Desakan itu dilontarkan massa saat beraksi di Kantor Kejati Sumut, Jalan AH Nasution, Medan, Selasa (25/10/2016). Selain itu, mahasiswa juga mendesak agar Gubernur Sumut, T Erry Nuradi segera mencopot Plt Direktur RSU Haji Medan tersebut.

“Kami desak Kejatisu untuk memeriksa Plt Direktur RS Haji Medan,” teriak M Adnan Lubis selaku Koordinator Aksi. Dalam orasinya, mahasiswa menyebut, berdasarkan Keputusan Gubsu Nomor 188-44/580/KPTS/2014 tentang pembagian jasa pelayanan RSU Haji Medan dan Pergubsu No 20 Tanggal 24 april 2014 Pasal 90 tentang tata kelola RS Haji Medan, ada pemberian insentif senilai Rp 1.429.895.058.

“Kami menduga, dalam realisasi pembayaran dana insentif tersebut banyak yang tidak sesuai sehingga terindikasi korupsi,” sebut Adnan.

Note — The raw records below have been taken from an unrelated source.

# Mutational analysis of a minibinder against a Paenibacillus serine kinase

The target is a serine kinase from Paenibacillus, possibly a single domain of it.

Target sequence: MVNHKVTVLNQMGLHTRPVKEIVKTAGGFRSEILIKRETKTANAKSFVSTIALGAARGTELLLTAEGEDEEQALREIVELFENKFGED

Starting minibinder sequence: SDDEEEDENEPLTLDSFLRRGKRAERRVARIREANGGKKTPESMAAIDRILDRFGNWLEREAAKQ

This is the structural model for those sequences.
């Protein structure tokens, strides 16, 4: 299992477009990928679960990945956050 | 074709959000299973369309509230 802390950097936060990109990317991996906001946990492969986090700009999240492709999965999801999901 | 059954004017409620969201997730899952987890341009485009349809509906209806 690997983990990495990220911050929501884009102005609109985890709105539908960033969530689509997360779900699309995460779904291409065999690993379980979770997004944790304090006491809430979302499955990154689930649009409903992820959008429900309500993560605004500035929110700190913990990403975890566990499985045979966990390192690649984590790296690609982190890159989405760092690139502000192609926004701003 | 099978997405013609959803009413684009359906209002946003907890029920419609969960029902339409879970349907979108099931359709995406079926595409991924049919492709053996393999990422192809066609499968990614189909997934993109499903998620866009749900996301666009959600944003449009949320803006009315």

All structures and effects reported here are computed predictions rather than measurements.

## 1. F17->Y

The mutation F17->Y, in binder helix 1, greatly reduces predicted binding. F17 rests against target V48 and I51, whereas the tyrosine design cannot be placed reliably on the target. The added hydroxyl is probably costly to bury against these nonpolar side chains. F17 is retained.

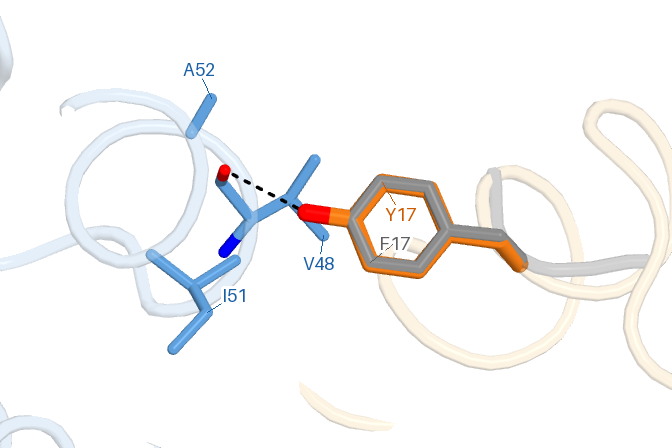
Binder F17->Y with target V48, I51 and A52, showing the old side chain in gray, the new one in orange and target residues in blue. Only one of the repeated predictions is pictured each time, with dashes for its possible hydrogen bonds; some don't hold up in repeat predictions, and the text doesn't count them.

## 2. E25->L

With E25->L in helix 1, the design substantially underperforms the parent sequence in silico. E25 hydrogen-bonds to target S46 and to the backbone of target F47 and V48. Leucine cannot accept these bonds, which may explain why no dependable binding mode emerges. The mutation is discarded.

‪Massa menyebutkan, indikasi korupsi dalam pembayaran dana insentif tersebut semakit kuat dengan adanya surat perintah dari Kejari Deliserdang No print : 05/N.2.22/fd.1/03/2015 dan telah memeriksa Plt Dirut RS Haji Medan.‬

“Namun anehnya, yang bersangkutan masih berkeliaran bebas. Padahal, kami menduga sudah cukup bukti untuk ditahan,” ucap Adnan.‬

Bukan hanya itu, mereka juga mengungkapkan, sebelum menjadi Plt Dirut RSU Haji Medan, Dr Diah Retno juga diduga tersandung kasus dugaan kasus korupsi penyalahgunaan keuangan negara dalam proyek pengadaan alat CT Scan senilai sekitar Rp16 miliar yang dikerjakan PT Dian Graha pada Tahun 2014.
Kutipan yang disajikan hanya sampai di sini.